Within the records below, reproduce without change the lines from the line that has "Starting nanobody, numbered" through the line that has "Structure prediction before", and only those.

++++ The data ++++

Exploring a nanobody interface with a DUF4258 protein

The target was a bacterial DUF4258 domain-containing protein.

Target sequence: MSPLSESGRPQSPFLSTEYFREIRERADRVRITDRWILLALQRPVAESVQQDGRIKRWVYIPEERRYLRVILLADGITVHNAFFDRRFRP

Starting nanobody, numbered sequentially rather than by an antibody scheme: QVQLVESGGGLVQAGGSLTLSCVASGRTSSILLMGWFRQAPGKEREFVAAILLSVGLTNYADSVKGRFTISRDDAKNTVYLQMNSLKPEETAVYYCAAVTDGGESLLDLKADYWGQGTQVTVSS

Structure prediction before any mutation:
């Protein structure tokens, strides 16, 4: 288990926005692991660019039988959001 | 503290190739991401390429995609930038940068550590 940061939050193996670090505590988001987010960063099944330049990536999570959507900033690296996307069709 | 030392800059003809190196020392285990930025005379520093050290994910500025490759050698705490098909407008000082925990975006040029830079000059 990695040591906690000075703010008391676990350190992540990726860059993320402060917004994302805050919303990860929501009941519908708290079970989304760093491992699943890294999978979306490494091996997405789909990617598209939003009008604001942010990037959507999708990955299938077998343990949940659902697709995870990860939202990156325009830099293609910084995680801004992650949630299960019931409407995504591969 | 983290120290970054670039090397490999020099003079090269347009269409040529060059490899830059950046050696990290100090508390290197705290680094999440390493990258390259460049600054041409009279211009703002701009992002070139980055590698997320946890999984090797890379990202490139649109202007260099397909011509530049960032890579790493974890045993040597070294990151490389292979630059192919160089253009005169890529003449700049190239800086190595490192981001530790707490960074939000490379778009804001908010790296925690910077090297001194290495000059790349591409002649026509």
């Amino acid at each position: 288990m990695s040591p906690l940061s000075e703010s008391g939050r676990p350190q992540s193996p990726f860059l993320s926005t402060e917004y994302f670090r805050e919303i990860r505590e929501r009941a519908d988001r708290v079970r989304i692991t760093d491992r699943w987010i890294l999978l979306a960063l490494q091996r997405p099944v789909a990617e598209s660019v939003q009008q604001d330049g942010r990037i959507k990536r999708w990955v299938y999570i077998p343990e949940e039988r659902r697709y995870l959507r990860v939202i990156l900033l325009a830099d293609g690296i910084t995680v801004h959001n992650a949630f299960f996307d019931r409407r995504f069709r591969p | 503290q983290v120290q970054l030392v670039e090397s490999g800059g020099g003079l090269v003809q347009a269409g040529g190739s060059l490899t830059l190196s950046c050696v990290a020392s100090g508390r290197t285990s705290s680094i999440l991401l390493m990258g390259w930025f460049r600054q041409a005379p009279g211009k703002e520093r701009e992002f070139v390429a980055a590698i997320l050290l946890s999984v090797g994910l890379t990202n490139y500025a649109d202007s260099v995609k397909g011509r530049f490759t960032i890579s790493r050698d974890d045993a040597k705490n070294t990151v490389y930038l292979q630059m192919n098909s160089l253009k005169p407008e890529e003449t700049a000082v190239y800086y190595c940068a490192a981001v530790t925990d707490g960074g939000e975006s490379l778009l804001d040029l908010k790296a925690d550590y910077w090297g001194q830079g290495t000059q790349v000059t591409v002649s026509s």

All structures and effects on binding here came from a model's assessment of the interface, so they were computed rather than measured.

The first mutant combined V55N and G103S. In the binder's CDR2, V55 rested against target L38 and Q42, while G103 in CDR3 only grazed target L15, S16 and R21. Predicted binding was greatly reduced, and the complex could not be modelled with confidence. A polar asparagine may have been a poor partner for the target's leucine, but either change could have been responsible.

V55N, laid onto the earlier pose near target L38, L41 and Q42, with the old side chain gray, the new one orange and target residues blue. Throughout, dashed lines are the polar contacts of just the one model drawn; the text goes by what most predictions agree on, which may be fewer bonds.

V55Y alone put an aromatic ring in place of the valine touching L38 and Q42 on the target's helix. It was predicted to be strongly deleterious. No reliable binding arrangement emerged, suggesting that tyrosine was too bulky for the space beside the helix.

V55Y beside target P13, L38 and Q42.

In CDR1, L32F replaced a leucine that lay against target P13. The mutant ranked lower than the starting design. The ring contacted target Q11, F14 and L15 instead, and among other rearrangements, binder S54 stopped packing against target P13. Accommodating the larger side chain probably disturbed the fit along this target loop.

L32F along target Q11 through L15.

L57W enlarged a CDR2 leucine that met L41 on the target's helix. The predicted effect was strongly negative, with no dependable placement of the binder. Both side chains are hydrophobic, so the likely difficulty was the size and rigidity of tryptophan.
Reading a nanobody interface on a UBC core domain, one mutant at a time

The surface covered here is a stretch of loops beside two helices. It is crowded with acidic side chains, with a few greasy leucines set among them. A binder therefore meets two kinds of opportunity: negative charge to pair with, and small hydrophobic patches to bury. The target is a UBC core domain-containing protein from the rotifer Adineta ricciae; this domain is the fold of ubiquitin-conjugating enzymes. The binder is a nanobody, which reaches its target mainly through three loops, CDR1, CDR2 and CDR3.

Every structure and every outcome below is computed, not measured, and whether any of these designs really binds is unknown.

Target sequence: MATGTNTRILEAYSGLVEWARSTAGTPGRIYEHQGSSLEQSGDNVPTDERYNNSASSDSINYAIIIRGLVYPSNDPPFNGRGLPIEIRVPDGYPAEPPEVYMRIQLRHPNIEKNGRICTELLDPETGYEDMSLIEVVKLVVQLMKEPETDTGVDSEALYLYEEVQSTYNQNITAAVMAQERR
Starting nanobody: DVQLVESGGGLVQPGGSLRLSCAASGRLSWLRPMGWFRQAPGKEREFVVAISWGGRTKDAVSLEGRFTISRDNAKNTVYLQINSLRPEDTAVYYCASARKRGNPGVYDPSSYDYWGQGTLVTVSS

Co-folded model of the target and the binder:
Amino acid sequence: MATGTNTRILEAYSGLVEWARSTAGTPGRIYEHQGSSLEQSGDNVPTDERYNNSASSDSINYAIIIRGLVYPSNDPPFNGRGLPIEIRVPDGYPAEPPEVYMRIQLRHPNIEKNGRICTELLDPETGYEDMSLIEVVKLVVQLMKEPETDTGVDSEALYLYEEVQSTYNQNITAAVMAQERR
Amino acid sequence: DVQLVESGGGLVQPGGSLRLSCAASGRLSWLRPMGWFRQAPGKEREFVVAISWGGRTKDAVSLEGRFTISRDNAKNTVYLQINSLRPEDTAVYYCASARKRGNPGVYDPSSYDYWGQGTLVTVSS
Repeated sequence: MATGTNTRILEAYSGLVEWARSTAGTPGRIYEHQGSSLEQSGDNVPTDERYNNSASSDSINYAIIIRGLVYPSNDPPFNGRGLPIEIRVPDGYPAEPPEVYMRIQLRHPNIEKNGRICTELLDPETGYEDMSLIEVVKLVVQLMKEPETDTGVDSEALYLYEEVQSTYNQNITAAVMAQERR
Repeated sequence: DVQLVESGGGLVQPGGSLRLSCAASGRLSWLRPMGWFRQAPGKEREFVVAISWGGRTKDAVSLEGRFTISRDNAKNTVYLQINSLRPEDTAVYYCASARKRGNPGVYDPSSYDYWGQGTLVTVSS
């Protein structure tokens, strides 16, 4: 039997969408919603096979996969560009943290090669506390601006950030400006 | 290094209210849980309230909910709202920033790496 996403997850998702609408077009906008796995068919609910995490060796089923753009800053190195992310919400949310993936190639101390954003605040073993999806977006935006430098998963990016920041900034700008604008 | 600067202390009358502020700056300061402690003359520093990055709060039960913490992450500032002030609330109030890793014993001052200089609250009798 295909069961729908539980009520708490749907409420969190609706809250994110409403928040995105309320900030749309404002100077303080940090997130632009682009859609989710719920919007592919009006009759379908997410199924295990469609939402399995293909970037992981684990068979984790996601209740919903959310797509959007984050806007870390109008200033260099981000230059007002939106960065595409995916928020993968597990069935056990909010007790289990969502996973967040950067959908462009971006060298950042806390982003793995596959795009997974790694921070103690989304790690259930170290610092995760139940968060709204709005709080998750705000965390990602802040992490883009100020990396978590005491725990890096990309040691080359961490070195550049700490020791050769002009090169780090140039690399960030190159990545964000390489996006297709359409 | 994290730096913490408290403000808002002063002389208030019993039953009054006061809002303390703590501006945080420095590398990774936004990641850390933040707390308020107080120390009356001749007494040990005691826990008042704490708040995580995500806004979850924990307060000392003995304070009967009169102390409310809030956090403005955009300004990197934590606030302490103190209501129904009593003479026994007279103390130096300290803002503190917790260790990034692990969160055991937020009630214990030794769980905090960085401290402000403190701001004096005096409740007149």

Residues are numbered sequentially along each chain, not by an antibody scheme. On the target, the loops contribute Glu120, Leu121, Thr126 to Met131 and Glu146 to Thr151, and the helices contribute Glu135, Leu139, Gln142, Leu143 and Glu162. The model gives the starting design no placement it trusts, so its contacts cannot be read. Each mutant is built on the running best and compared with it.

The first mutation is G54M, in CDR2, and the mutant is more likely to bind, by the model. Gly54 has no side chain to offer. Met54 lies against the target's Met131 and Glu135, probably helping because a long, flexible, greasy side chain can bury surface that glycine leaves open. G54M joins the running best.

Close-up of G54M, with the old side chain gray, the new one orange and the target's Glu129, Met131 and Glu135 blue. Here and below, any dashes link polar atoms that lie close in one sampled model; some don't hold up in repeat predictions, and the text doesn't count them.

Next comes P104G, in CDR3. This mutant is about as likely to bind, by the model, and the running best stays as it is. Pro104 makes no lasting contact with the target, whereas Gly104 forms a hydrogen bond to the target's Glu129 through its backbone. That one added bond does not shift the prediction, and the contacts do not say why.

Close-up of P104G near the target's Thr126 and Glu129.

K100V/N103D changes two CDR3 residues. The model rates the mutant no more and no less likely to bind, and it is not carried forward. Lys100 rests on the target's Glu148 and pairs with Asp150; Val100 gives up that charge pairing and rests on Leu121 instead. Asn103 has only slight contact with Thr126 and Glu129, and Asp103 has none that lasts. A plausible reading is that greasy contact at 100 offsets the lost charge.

++++

Your solution:
Starting nanobody, numbered sequentially rather than by an antibody scheme: QVQLVESGGGLVQAGGSLTLSCVASGRTSSILLMGWFRQAPGKEREFVAAILLSVGLTNYADSVKGRFTISRDDAKNTVYLQMNSLKPEETAVYYCAAVTDGGESLLDLKADYWGQGTQVTVSS

Structure prediction before any mutation:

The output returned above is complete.